Whereas Oakland's Tunsi appears to be a one-man production, a studio mastermind along the lines of Prince, the Elephant Tribe of Chicago is a crew. Four faces appear on the cover, which are likely b-knucklez, israel, jay and drunken monkee, for they receive the most numerous songwriting credits on the 27-track CD. Other collaborators––sharing the humility of lowercase names––include demo, rusty, shake, bacardi, brando, turon, billie and phoenix. Illiana obviously wants her name capitalized, thank you.

The Elephant Tribe's Group Therapy CD is a "mix tape", purchased (possibly from one of the Elephant Tribe) at a table set up on Chicago's Michigan Avenue one afternoon last August, appropriately a couple blocks from both the Apple Computer store and Tower Records. It has a surprising variety of hip-hop approaches, and plenty of good tracks. The disc is marred though by the rambling spoken bits attributed to Talman Greed. Perhaps he's a neighborhood character that the crew finds funny or wise, or perhaps it’s just the kind of foolin'-around indulgence that mars homeboy productions like the movie "Straight Outta Compton."

Beyond the good beats for dancing and grooving, the storytelling, scene-setting and personal boasting, hip hop is also interesting here as that textual artifact, its rap an easily-visualized verbal typography, one that needs to be embodied to be appreciated. Moving body to beat, vertical movement of shoulders and arms like ascenders and descenders on a well-designed letter. As traveling child, this reviewer played a game of looking out train window and pretending a motorcycle rider was rolling over land, treetops, jumping rivers and highways, beside the Chicago-bound train. Elephant Tribe's wordplay serves as a contemporary soundtrack for that game, the train rolling through Chicago neighborhoods and their south side home. Their boisterous effusiveness sports a Hieronymus Bosch-like excess. Easy to criticize as intemperate until I recall my own college favorites, writers like William Burroughs, Hunter Thompson, and Lester Bangs, none of them circumspect or terse.

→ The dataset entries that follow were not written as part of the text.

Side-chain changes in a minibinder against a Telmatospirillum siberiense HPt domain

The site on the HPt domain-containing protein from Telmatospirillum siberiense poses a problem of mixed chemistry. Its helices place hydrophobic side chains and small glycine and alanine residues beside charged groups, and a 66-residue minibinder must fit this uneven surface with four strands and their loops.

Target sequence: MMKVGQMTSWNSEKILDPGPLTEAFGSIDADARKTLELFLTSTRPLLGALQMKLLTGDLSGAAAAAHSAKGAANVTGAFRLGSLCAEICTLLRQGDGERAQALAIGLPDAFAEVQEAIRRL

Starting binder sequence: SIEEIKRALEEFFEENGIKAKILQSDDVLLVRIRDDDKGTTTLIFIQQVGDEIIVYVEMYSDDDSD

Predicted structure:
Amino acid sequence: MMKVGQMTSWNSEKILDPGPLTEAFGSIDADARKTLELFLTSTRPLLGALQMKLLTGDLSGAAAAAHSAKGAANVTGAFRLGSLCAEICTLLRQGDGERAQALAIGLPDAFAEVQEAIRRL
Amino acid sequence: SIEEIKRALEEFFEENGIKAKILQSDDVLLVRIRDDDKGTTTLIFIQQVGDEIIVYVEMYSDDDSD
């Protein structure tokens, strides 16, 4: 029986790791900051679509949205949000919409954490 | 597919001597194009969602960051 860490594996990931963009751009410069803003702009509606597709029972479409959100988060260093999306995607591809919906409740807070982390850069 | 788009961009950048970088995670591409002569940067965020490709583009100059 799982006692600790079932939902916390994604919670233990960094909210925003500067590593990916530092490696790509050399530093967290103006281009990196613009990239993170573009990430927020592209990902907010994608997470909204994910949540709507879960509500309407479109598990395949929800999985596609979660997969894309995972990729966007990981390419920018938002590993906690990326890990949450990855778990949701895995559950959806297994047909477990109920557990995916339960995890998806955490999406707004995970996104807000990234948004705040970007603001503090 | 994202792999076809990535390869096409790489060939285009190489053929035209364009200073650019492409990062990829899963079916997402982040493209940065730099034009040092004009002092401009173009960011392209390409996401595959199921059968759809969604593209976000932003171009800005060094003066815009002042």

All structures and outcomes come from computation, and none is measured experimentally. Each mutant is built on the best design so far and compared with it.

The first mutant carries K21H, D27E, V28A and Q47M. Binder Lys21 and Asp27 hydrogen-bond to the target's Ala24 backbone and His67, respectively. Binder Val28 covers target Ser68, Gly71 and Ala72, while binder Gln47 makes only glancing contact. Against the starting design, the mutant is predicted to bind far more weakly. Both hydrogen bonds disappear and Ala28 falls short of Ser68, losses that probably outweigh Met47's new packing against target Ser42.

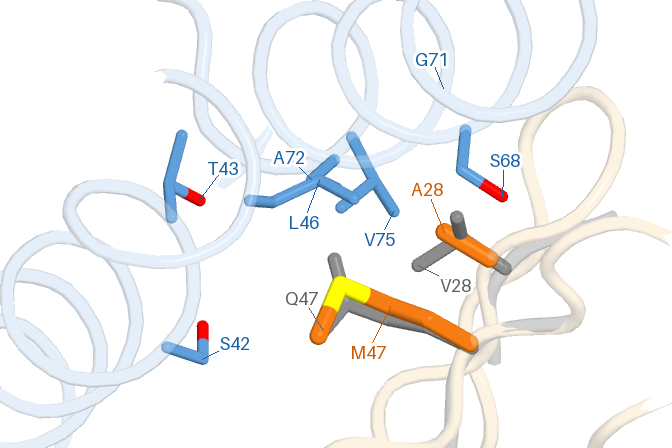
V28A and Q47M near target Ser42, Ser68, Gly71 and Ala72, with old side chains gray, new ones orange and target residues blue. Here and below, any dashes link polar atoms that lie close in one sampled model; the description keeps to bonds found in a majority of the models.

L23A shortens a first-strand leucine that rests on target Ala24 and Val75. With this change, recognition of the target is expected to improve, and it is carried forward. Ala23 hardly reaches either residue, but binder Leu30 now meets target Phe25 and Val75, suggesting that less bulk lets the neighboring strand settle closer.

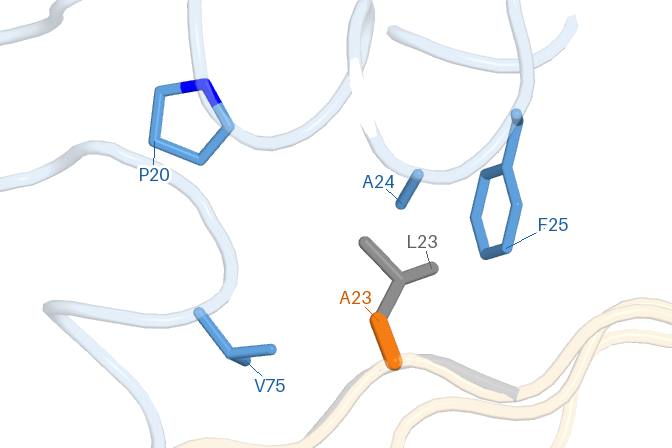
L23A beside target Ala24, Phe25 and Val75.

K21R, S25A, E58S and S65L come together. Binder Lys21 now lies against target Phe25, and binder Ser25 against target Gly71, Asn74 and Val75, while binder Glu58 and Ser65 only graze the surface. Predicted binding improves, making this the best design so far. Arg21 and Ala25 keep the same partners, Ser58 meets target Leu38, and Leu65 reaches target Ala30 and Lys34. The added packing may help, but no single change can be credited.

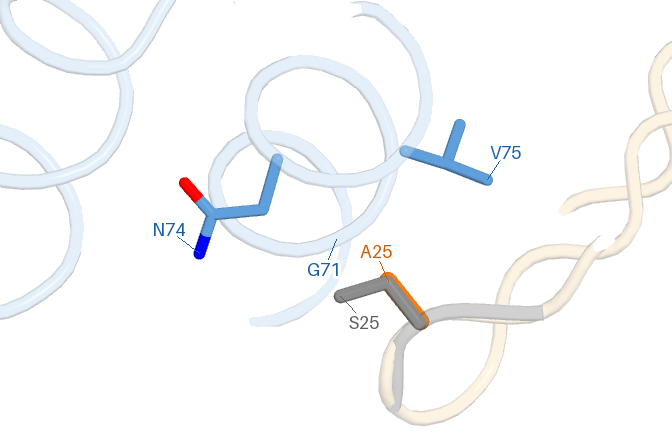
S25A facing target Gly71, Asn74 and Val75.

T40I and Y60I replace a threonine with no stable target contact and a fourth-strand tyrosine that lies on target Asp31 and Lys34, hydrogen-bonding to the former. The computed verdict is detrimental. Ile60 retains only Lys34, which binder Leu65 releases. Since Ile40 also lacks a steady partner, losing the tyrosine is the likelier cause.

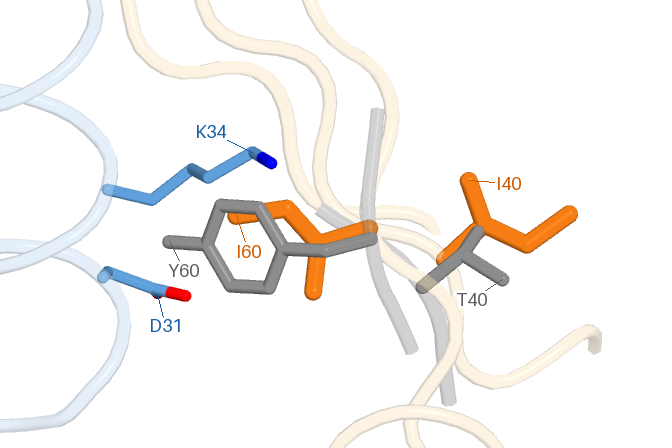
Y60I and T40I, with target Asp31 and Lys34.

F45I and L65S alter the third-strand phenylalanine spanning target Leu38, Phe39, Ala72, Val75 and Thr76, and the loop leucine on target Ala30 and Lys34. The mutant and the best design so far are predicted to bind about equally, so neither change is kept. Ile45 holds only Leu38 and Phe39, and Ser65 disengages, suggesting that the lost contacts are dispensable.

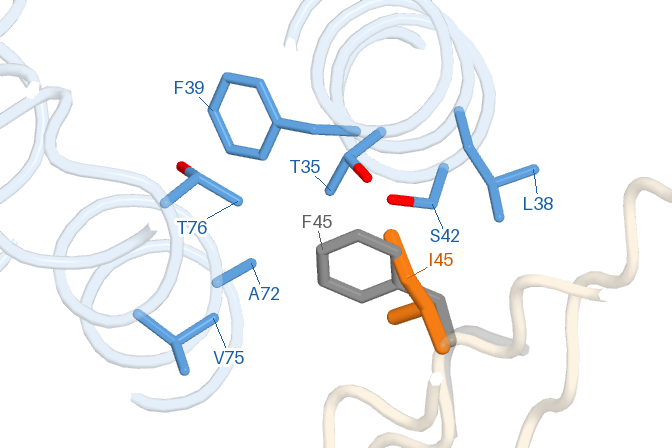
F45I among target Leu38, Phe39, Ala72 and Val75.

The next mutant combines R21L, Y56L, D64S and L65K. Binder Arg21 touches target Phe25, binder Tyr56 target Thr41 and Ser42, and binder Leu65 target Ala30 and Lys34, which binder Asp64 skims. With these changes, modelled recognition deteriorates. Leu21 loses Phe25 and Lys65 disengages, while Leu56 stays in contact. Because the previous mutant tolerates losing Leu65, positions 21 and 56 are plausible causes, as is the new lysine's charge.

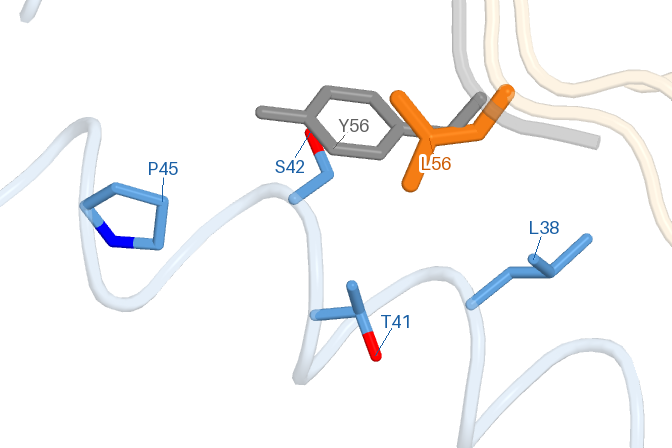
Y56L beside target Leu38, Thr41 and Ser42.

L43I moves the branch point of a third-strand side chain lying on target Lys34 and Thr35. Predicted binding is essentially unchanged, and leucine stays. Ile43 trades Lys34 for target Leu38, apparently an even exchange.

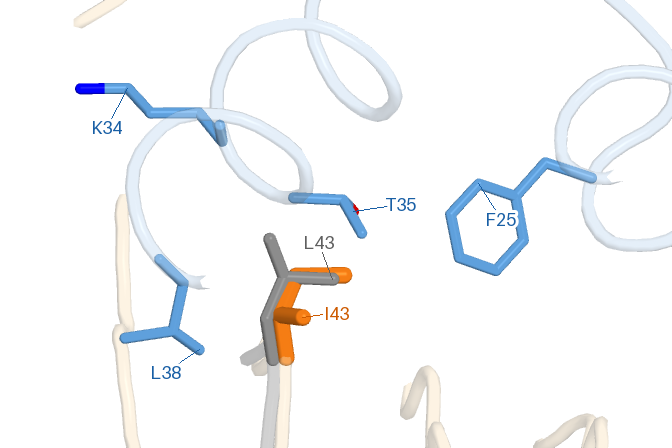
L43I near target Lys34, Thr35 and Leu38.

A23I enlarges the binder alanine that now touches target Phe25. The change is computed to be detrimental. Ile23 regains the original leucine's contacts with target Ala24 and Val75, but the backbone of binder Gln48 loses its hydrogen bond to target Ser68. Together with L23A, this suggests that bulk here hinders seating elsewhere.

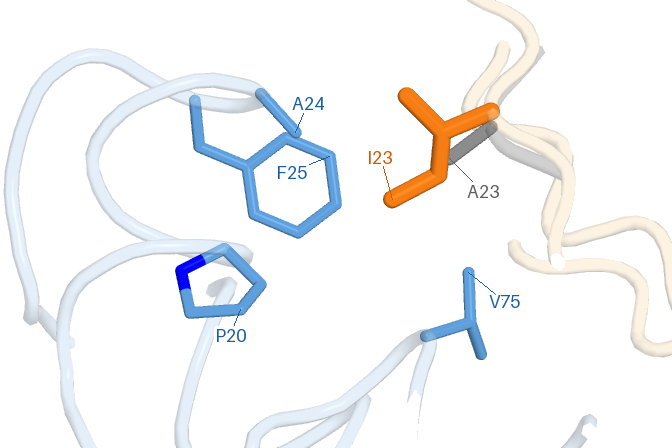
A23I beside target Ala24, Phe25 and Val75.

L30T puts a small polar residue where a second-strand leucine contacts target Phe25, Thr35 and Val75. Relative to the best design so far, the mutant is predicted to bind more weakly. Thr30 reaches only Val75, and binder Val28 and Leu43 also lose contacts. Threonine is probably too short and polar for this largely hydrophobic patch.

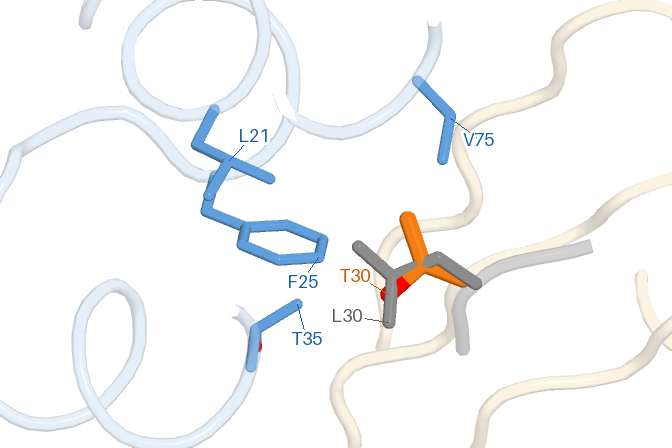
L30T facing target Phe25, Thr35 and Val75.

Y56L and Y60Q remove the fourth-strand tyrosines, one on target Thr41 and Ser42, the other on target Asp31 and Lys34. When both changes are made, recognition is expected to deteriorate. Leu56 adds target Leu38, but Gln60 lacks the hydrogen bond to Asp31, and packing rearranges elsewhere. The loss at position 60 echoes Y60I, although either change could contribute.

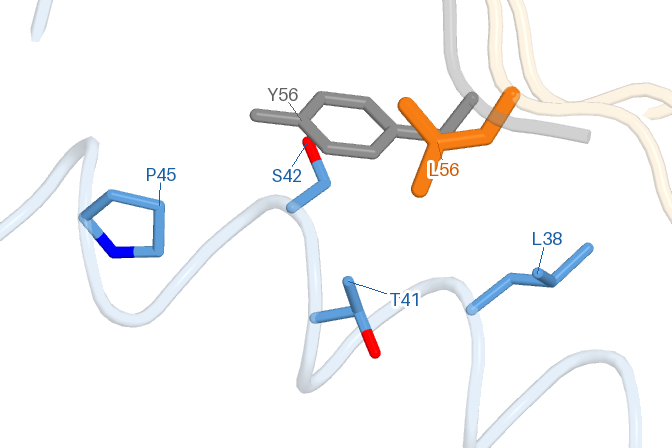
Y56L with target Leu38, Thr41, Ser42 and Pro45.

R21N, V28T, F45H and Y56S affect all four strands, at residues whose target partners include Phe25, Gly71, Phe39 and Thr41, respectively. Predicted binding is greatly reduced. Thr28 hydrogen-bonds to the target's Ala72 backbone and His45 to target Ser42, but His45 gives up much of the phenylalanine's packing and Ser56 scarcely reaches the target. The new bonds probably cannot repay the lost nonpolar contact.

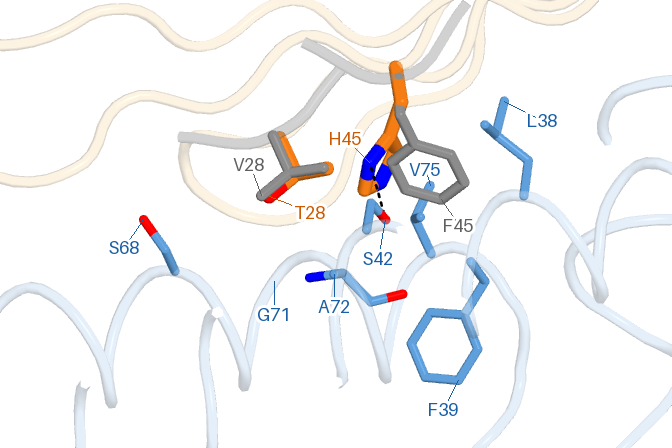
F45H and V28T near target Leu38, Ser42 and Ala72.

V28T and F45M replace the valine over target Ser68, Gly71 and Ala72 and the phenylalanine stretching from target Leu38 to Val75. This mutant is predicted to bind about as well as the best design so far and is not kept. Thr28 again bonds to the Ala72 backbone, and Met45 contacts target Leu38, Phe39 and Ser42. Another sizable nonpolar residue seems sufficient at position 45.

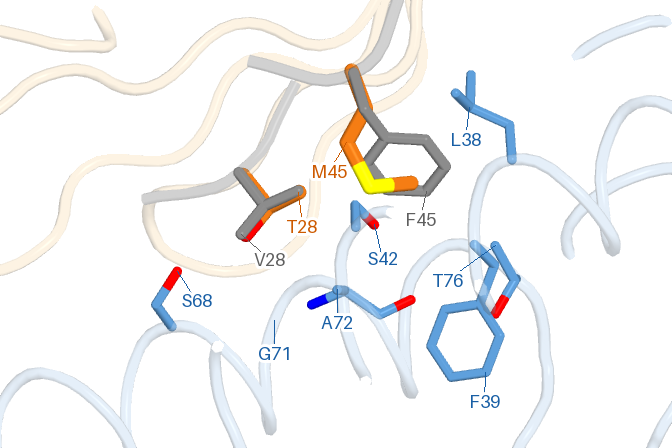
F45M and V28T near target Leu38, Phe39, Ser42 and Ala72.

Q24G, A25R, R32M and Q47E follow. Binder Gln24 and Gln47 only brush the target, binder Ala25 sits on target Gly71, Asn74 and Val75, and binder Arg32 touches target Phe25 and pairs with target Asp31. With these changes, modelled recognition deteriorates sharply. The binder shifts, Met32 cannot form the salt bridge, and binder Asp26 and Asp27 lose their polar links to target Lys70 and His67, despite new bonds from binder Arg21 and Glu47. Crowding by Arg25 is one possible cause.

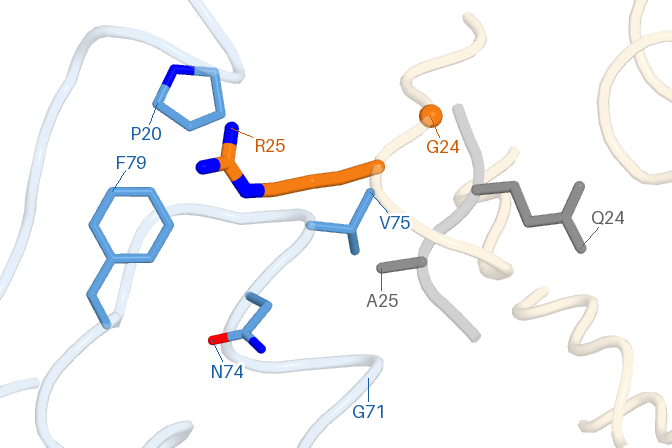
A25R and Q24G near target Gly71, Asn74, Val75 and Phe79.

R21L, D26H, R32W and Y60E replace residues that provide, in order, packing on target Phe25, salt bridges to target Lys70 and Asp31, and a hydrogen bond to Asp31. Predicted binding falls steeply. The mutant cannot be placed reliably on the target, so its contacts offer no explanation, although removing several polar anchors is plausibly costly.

The listener contrasts the Chicago posse of MCs at the mic, with the Oakland guy who works as one man, one voice and one machine full of beat-making and recording software. M.K. Assante's essay in the San Francisco Chronicle "We Are the Post Hip-Hop Generation" spoke of how today's youth that hears this medium institutionalized on most TV commercials directed towards them. Yet both Elephant Tribe and Tunsi see their creativity still flourishing in the hip-hop camp.